TASK BRIEF -> From the entries below, retype only the lines from the one with "Arg33Met and Tyr108Glu, overlaid" through the one with "Reply: It gives", exactly as written.

"""

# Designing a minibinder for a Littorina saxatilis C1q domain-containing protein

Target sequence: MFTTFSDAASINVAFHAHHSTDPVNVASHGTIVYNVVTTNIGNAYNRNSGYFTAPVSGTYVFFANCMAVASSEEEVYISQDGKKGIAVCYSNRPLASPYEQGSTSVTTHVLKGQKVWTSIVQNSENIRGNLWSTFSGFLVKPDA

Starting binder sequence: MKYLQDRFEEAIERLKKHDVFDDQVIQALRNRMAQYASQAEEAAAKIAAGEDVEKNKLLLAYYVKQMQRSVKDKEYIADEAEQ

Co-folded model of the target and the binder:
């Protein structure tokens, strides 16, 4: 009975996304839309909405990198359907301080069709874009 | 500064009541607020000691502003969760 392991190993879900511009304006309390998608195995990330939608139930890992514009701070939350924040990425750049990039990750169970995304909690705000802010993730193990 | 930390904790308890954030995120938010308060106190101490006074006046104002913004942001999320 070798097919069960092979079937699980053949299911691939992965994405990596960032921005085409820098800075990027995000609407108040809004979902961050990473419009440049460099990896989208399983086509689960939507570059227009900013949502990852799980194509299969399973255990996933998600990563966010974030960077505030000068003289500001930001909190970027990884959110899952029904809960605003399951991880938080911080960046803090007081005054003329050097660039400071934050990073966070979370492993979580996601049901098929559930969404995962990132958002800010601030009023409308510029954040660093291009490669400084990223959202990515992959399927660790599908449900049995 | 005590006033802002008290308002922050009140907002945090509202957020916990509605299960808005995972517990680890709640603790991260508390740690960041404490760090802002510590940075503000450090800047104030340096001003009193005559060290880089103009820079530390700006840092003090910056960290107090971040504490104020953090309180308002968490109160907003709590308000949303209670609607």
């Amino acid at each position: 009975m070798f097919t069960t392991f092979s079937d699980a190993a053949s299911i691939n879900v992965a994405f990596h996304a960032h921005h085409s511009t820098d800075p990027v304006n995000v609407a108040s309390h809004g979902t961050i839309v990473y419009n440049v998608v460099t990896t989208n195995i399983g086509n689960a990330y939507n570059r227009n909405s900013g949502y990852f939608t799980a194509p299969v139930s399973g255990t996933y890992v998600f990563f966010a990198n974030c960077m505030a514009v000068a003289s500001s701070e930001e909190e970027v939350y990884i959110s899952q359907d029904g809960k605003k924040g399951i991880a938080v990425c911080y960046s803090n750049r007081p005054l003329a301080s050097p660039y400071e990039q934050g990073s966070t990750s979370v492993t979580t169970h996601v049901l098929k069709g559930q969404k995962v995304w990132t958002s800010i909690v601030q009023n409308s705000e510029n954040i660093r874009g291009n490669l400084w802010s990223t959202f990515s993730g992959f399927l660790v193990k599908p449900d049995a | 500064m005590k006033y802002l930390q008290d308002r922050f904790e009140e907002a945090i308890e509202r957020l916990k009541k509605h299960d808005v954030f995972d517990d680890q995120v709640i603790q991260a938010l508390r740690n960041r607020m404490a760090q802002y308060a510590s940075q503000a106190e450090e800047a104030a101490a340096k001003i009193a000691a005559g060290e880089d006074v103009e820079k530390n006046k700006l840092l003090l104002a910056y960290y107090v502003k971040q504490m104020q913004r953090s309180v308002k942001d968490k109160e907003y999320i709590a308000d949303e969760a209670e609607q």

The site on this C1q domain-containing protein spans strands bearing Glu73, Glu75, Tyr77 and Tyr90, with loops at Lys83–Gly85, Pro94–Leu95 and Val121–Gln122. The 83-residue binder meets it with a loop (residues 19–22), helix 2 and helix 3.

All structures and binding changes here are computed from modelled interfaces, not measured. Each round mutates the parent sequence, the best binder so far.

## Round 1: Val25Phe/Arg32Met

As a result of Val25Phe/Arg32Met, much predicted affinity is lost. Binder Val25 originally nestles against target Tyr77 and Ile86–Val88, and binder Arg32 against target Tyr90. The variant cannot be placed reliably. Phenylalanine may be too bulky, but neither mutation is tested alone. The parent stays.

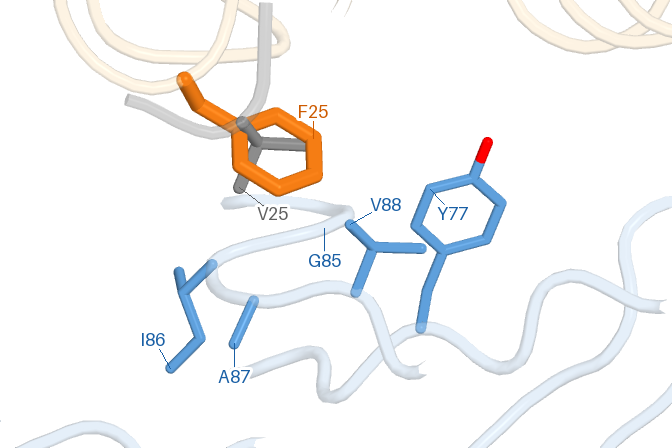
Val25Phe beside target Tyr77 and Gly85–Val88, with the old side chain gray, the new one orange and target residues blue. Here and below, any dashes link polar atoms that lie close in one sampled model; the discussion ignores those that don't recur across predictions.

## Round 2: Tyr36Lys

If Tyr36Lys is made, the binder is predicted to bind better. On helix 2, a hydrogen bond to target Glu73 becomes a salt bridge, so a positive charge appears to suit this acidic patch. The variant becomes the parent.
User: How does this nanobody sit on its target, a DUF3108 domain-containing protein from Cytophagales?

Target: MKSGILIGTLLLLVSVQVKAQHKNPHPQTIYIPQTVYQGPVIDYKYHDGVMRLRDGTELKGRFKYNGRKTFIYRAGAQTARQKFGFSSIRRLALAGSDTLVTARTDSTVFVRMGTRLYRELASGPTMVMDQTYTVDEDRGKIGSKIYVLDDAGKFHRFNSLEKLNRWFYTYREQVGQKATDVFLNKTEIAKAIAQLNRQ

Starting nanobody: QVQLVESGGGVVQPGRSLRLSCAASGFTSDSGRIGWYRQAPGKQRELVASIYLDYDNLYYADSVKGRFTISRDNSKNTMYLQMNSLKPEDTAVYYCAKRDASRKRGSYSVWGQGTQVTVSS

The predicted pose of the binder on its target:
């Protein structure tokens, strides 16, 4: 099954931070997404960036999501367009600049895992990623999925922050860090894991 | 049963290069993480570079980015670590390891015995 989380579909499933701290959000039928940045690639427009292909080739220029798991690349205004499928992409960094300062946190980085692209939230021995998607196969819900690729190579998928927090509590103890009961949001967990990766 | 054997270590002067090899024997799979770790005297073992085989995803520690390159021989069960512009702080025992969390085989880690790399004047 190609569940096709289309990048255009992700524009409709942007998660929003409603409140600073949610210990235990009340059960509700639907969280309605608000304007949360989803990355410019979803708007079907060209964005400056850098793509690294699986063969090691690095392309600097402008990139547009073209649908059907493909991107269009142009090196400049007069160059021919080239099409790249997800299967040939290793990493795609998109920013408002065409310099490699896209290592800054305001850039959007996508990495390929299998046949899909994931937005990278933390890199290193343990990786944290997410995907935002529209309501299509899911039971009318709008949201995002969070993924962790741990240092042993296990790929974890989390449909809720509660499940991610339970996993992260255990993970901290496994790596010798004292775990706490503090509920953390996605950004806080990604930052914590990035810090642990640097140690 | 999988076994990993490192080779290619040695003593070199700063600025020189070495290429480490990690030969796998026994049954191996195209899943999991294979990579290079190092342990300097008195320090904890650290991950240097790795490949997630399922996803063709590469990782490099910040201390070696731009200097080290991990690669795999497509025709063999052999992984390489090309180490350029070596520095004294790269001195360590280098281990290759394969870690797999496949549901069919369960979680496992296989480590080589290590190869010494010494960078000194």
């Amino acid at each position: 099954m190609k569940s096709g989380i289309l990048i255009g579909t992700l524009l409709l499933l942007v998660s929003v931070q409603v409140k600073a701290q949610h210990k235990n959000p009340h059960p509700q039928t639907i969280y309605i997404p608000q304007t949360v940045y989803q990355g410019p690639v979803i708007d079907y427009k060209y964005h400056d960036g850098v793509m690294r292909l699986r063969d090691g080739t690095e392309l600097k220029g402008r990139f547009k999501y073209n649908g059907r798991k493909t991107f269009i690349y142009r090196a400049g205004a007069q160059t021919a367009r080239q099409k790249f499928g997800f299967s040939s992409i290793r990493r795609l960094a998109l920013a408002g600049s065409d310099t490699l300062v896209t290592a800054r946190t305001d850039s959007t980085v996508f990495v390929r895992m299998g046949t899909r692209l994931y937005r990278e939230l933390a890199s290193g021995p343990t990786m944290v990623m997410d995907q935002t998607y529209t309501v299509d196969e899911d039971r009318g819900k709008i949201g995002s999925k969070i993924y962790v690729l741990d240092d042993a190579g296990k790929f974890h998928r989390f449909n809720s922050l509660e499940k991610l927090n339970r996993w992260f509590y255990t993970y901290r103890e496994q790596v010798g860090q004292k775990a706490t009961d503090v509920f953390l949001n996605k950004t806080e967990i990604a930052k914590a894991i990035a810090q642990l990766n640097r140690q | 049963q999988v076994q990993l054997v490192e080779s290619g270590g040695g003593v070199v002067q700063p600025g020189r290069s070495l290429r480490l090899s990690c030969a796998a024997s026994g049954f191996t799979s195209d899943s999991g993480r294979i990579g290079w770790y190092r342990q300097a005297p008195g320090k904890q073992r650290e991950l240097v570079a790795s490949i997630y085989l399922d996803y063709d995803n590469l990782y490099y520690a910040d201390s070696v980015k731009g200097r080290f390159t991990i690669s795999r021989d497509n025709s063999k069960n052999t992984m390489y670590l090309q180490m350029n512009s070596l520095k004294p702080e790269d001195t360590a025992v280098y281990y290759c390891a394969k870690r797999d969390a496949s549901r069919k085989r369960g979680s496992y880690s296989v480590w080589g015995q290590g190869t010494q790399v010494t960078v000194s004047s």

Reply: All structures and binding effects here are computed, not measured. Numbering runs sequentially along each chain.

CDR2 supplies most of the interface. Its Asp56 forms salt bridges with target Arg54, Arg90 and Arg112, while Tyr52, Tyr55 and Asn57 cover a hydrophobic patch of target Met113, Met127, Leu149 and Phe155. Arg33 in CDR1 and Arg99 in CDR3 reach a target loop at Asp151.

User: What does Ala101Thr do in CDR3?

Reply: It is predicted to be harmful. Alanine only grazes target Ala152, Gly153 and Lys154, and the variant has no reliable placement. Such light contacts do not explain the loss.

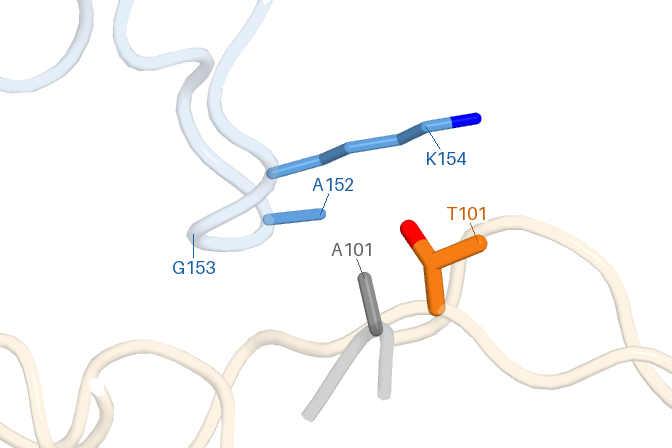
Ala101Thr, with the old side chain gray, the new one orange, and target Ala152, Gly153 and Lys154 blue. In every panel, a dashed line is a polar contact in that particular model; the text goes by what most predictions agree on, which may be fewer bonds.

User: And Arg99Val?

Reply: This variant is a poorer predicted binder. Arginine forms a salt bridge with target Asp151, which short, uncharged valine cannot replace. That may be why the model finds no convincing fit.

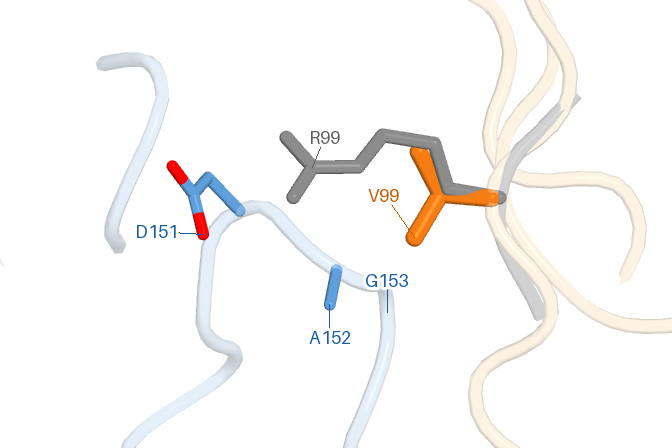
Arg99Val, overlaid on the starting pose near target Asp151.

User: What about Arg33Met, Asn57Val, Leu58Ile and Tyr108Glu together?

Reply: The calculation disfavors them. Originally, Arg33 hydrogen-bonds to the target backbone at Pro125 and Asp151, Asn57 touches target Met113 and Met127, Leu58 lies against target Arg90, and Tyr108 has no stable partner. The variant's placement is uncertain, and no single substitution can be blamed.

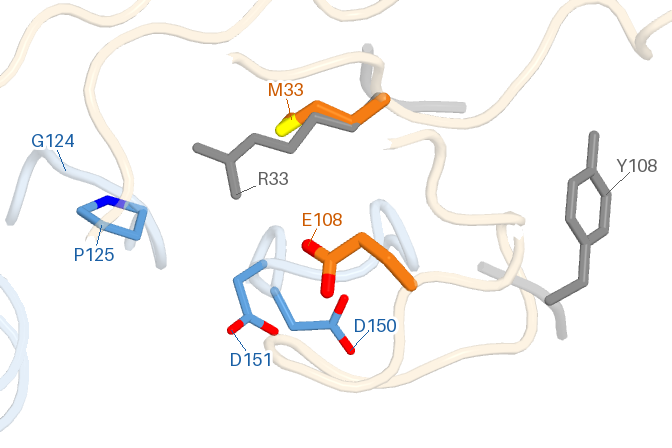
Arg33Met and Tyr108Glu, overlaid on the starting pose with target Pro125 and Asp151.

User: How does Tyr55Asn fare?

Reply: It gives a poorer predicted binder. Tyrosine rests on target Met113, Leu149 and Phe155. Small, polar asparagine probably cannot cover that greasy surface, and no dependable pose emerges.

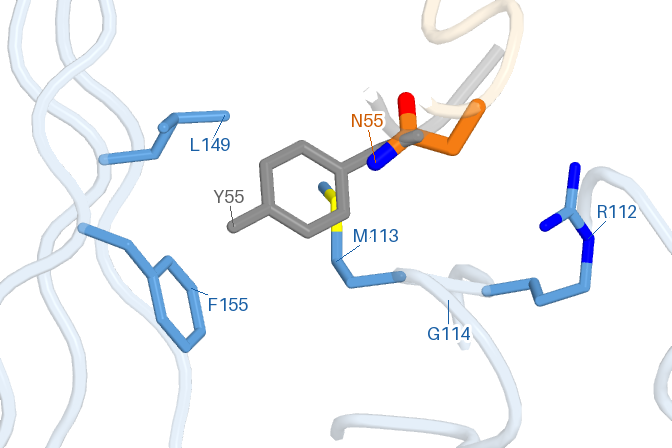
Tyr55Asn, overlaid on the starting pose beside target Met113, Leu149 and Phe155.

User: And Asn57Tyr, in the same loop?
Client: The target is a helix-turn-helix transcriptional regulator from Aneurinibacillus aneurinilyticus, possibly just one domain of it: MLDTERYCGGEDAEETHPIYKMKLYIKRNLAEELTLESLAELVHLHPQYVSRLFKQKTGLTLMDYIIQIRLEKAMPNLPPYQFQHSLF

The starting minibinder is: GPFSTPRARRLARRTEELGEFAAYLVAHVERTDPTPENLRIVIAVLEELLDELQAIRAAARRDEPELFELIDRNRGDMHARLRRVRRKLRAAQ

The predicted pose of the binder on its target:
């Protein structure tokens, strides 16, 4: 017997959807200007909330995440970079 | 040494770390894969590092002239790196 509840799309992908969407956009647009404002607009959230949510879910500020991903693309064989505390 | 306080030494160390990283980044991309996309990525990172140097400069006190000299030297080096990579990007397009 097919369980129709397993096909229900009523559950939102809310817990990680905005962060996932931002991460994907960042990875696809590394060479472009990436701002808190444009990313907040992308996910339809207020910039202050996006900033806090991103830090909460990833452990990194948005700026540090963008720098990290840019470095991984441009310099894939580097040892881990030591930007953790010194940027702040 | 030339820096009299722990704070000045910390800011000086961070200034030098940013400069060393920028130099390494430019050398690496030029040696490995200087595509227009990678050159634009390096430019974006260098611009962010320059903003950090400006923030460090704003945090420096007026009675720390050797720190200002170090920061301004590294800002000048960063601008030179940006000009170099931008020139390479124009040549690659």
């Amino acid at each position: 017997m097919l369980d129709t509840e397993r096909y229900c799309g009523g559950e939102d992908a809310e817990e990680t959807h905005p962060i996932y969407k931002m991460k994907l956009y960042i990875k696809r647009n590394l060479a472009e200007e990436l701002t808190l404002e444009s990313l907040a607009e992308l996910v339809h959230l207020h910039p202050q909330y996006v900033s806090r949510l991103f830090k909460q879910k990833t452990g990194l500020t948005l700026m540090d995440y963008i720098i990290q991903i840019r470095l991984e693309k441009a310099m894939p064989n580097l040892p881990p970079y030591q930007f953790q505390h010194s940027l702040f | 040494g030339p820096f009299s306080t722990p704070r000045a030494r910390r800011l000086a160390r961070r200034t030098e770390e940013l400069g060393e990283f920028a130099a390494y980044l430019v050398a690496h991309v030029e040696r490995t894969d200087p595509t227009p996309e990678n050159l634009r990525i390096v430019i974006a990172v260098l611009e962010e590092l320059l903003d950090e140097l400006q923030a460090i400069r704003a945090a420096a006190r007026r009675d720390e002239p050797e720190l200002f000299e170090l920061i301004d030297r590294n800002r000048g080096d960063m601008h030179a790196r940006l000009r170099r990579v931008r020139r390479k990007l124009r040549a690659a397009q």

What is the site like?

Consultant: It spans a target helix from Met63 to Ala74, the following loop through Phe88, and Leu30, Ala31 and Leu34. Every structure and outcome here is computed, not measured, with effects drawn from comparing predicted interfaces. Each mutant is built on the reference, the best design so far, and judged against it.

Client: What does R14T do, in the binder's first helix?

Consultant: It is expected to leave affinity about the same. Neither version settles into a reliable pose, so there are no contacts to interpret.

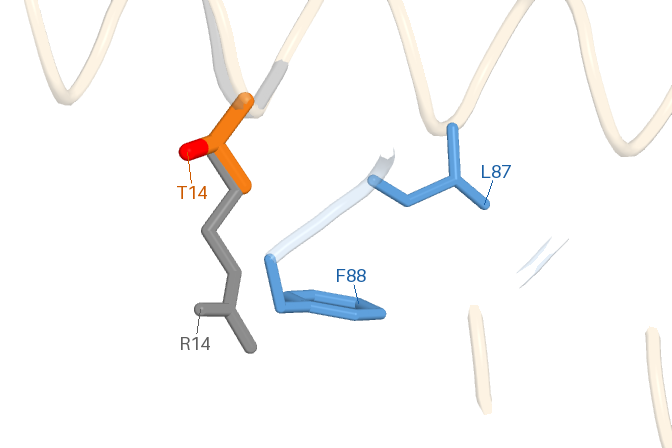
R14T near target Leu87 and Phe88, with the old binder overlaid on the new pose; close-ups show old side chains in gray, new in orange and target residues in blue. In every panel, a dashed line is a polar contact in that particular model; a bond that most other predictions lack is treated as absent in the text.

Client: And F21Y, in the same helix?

"""

SOLUTION FOR THIS EXERCISE ->
Arg33Met and Tyr108Glu, overlaid on the starting pose with target Pro125 and Asp151.

User: How does Tyr55Asn fare?

Reply: It gives a poorer predicted binder. Tyrosine rests on target Met113, Leu149 and Phe155. Small, polar asparagine probably cannot cover that greasy surface, and no dependable pose emerges.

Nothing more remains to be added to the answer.